DATA EXTRACT.
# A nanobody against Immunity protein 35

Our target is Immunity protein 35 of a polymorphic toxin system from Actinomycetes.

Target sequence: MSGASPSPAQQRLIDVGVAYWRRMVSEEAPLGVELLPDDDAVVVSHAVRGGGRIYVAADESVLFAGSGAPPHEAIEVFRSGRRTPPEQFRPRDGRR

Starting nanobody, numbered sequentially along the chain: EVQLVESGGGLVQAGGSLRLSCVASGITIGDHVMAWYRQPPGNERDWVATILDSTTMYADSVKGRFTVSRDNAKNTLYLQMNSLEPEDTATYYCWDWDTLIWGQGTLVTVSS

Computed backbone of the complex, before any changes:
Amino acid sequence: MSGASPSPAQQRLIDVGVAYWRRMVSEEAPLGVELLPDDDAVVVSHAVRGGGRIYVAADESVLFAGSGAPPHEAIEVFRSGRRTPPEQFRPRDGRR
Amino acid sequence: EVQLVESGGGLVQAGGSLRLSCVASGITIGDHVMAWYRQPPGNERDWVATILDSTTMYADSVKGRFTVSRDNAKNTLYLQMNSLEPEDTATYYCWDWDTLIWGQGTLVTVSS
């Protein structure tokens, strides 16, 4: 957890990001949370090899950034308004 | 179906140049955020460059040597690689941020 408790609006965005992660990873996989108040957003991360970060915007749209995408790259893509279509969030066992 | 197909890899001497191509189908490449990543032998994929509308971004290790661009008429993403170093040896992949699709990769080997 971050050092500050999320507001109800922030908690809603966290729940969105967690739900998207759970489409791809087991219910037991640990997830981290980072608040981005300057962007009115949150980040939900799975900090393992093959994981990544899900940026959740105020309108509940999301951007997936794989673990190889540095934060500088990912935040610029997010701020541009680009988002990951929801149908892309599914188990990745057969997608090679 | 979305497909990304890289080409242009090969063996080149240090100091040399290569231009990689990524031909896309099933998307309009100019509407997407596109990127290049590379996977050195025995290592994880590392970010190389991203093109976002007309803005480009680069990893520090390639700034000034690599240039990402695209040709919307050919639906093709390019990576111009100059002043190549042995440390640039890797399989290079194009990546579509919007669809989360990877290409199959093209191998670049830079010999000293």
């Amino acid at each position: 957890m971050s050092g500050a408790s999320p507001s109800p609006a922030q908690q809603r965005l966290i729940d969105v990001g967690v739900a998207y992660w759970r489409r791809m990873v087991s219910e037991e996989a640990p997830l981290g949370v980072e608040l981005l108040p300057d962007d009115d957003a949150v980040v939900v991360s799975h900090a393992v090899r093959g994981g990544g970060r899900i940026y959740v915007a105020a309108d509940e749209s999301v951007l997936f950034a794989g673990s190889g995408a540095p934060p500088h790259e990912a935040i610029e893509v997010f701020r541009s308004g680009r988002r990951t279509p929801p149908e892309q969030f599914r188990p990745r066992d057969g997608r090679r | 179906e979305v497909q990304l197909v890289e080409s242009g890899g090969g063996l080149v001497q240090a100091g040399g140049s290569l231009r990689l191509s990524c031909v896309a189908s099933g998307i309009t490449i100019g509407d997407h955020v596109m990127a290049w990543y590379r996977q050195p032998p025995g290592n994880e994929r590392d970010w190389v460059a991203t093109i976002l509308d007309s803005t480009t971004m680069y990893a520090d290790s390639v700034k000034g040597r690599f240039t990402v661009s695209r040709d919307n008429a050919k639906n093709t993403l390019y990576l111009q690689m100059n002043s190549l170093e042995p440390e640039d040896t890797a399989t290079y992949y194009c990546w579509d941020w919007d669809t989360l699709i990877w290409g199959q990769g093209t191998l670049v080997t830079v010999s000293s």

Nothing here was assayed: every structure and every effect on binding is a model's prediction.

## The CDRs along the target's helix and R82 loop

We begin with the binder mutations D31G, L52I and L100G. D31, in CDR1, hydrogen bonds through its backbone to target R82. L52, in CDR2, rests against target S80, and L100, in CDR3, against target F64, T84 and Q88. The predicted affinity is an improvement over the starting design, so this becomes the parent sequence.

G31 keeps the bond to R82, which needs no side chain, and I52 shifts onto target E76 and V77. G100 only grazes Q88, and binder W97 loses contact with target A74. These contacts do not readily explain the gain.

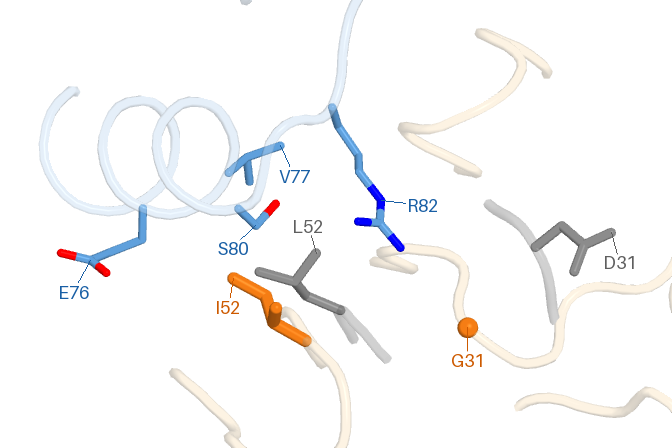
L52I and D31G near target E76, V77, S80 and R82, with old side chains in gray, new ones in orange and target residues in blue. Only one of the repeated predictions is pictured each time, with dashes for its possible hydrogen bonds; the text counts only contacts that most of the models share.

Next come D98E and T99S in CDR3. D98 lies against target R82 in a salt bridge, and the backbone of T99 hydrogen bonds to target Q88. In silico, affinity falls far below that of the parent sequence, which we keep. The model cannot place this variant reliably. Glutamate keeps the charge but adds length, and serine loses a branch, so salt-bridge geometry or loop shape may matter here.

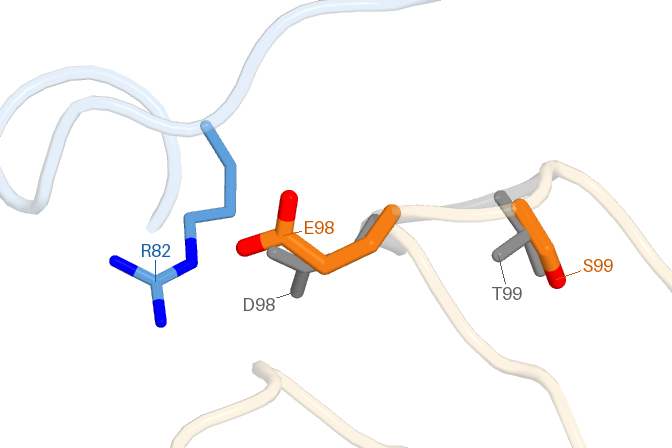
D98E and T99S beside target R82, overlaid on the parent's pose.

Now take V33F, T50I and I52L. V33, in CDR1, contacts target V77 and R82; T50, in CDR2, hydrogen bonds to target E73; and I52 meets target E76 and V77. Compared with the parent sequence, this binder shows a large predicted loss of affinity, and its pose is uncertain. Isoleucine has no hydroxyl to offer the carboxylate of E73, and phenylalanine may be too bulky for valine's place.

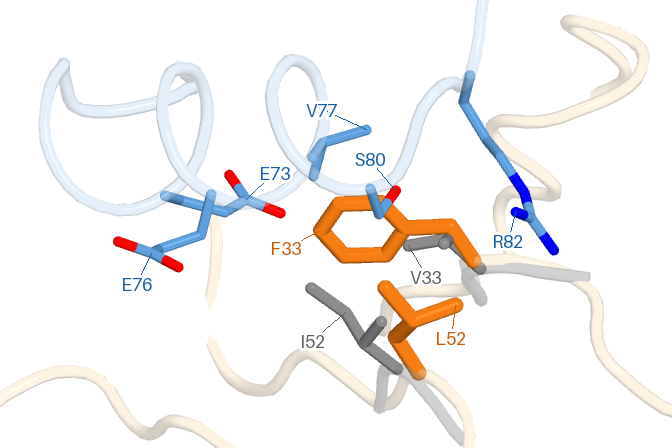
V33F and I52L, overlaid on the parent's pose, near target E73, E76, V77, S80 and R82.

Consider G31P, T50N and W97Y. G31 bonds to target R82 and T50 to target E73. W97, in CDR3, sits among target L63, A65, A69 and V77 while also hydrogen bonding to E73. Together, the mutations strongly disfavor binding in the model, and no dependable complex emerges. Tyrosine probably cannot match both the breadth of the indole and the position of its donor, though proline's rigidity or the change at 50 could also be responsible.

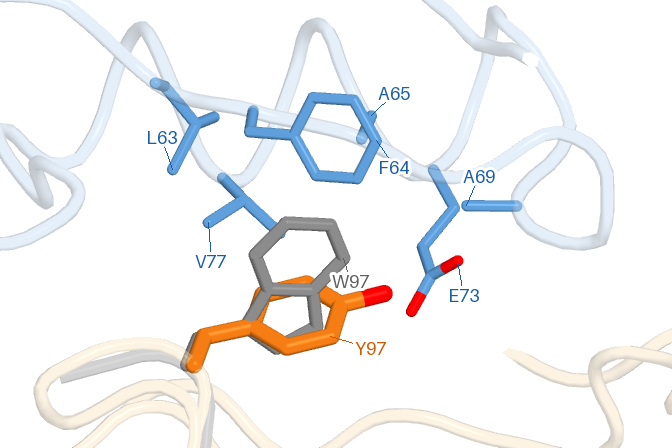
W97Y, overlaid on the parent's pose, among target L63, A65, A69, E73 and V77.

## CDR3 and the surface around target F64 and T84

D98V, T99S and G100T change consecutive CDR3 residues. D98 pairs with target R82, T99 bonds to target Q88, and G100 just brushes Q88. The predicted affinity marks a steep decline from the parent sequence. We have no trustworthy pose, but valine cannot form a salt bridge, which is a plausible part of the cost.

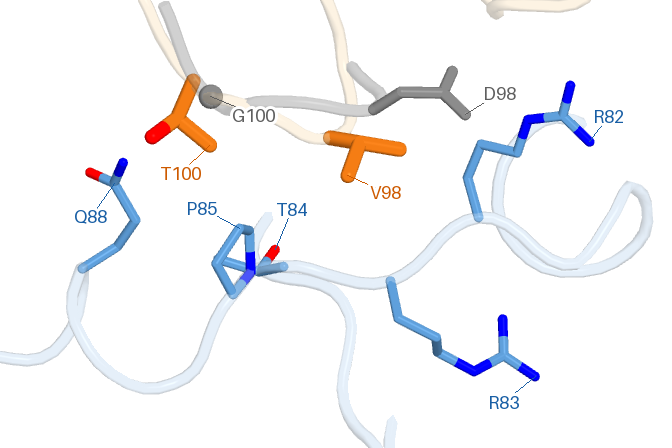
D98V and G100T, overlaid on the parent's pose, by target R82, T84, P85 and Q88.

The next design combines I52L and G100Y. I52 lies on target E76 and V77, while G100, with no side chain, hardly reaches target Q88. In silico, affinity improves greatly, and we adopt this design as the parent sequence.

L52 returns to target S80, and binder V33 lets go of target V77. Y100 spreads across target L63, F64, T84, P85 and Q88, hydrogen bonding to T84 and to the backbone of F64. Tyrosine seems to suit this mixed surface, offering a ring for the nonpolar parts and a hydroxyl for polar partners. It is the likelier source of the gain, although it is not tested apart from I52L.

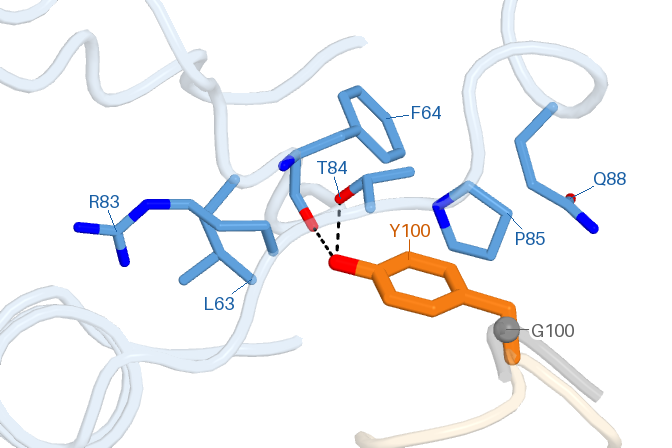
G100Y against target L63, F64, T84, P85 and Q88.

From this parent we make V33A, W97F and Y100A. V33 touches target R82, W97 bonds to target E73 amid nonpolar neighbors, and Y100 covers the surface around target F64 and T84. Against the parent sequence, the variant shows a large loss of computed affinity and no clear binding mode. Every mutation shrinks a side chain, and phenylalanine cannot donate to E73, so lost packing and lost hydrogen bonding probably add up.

* * *

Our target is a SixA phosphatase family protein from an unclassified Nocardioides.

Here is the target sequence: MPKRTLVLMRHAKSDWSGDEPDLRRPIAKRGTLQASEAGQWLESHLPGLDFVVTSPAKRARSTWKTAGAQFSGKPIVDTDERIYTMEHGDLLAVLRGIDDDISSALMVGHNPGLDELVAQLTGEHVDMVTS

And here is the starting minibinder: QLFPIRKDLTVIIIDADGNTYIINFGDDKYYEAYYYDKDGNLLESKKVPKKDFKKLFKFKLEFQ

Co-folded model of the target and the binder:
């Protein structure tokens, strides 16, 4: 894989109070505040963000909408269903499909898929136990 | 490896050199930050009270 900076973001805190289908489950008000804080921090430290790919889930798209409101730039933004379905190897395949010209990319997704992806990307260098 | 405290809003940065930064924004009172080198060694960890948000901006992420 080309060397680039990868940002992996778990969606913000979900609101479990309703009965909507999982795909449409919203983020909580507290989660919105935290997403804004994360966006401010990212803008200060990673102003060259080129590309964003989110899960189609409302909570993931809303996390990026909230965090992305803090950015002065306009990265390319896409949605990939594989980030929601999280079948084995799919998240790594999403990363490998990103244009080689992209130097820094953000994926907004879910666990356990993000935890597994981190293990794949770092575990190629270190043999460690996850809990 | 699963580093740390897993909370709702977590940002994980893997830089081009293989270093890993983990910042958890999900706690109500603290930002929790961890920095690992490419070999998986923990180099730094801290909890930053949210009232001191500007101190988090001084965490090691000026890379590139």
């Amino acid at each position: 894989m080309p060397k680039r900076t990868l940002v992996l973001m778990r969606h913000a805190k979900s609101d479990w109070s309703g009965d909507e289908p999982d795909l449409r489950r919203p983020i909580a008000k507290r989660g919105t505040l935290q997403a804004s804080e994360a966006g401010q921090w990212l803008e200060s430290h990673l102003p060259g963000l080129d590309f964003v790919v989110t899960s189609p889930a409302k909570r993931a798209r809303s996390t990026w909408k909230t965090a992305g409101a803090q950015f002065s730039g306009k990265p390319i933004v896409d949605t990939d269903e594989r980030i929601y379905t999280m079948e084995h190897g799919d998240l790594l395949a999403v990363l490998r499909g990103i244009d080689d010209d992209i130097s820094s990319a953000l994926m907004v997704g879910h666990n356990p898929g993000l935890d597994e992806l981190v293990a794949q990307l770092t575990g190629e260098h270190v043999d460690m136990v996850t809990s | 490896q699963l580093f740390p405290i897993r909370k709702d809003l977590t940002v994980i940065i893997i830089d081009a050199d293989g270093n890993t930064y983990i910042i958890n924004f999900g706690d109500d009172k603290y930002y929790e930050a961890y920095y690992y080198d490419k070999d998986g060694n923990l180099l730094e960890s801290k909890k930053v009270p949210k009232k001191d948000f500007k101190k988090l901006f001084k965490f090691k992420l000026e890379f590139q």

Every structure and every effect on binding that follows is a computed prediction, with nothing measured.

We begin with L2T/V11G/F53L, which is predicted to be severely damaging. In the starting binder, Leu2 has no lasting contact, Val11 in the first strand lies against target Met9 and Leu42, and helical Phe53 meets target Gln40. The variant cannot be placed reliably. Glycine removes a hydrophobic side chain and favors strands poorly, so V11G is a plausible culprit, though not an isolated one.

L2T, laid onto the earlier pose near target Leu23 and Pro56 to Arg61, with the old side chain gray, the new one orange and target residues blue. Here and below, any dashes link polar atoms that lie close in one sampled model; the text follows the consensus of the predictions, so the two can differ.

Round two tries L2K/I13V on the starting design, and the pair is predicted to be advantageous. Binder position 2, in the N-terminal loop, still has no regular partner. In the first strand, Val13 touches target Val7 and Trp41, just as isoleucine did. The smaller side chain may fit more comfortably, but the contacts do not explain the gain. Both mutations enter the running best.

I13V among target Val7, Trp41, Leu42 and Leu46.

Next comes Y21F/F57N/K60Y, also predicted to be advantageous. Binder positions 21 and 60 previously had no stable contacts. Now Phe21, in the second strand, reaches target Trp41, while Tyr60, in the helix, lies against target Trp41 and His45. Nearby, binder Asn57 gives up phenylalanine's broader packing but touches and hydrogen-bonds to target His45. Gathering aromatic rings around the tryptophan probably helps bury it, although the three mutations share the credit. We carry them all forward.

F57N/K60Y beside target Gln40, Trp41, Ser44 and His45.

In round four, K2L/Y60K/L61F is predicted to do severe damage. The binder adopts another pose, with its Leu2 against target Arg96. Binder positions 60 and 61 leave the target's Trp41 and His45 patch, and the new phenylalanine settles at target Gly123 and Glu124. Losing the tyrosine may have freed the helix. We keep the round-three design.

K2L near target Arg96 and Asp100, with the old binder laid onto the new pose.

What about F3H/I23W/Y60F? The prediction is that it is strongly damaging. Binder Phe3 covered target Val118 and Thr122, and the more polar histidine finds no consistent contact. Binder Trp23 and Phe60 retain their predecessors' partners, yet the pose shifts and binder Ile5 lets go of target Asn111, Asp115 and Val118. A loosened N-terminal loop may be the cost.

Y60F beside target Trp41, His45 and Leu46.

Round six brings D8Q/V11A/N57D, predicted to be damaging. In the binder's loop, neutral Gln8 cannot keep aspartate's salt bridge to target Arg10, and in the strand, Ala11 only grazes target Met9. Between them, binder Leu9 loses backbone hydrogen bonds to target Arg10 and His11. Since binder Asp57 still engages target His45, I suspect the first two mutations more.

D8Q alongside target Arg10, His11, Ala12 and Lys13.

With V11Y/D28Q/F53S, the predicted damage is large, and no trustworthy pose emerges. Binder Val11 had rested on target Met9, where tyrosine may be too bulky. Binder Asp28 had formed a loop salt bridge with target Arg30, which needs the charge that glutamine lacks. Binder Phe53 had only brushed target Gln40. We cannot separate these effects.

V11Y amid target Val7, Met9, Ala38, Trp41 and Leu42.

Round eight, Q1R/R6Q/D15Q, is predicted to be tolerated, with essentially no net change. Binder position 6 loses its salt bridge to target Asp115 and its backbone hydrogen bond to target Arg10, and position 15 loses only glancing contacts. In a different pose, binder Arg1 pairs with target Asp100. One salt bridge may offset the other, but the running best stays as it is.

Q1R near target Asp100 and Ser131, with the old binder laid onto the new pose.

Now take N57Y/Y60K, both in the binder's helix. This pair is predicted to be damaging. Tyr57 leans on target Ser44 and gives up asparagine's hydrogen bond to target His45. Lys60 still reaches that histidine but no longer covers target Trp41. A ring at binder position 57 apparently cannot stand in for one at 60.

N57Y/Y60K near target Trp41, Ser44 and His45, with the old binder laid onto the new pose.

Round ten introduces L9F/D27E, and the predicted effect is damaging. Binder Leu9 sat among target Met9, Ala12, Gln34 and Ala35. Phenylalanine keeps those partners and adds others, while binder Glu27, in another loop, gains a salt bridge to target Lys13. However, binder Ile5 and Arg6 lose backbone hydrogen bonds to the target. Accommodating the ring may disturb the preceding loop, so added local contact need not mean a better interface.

* * *

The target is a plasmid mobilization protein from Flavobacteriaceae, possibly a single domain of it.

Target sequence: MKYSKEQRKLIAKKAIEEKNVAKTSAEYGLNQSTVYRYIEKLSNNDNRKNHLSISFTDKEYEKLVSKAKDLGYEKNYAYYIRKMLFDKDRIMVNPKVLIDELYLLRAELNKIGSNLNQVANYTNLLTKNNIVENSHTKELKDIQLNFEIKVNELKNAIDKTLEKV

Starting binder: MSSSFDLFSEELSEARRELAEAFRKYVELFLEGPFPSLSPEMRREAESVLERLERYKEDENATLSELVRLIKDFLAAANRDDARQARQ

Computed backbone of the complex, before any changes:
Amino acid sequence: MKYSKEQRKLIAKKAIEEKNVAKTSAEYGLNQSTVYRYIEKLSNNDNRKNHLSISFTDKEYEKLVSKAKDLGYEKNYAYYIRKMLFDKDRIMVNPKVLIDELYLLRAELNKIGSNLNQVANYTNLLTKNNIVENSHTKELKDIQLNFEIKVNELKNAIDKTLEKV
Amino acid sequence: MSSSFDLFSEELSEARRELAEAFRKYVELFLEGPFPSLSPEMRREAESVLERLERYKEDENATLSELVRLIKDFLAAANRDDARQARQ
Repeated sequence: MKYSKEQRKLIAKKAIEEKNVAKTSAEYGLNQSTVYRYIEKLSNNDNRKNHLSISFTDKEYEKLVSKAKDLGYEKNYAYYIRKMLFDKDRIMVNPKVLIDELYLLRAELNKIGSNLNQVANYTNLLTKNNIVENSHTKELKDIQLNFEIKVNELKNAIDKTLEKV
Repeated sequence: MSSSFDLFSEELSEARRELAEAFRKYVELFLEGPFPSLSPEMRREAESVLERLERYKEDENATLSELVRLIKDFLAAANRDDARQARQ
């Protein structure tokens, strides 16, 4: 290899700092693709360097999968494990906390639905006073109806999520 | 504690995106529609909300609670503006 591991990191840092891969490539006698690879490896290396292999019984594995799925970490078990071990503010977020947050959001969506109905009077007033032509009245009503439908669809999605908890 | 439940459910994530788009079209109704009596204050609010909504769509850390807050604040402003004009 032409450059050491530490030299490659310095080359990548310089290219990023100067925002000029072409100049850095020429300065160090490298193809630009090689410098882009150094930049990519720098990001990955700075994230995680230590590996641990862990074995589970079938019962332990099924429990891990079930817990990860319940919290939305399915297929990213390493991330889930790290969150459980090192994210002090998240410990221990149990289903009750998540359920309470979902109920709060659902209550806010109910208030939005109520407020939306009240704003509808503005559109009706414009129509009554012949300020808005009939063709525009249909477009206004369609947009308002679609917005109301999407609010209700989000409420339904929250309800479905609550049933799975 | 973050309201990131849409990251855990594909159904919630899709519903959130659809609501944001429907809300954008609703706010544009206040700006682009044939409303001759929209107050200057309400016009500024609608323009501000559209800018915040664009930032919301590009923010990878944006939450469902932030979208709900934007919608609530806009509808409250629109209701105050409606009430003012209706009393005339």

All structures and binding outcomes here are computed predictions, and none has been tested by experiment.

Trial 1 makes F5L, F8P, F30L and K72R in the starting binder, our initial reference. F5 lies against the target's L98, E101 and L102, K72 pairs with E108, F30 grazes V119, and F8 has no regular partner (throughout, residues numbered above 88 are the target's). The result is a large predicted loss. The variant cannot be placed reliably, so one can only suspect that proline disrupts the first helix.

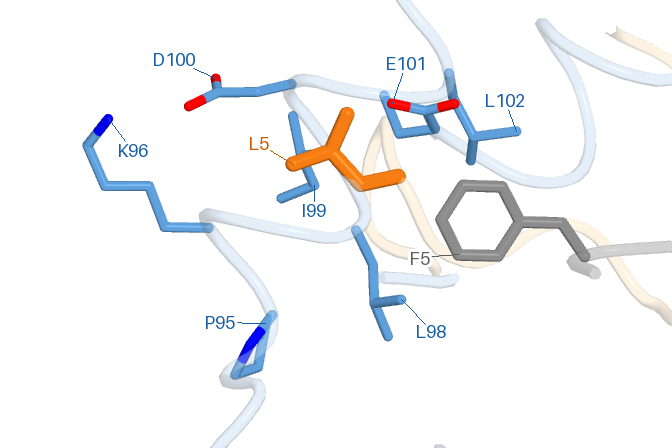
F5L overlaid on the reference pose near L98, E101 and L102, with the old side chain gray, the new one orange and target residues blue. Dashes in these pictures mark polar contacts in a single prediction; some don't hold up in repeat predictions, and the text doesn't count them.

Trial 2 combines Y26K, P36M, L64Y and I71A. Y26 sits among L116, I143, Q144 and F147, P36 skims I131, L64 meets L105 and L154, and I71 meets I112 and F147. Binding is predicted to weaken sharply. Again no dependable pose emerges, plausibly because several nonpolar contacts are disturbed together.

ASSIGNMENT.
How would the lines above read from the one with "Nothing here was" to the one with "L52I and D31G", inclusive, with no pictures? Write them out exactly.

WRITTEN ANSWER.
Nothing here was assayed: every structure and every effect on binding is a model's prediction.

## The CDRs along the target's helix and R82 loop

We begin with the binder mutations D31G, L52I and L100G. D31, in CDR1, hydrogen bonds through its backbone to target R82. L52, in CDR2, rests against target S80, and L100, in CDR3, against target F64, T84 and Q88. The predicted affinity is an improvement over the starting design, so this becomes the parent sequence.

G31 keeps the bond to R82, which needs no side chain, and I52 shifts onto target E76 and V77. G100 only grazes Q88, and binder W97 loses contact with target A74. These contacts do not readily explain the gain.

L52I and D31G near target E76, V77, S80 and R82, with old side chains in gray, new ones in orange and target residues in blue. Only one of the repeated predictions is pictured each time, with dashes for its possible hydrogen bonds; the text counts only contacts that most of the models share.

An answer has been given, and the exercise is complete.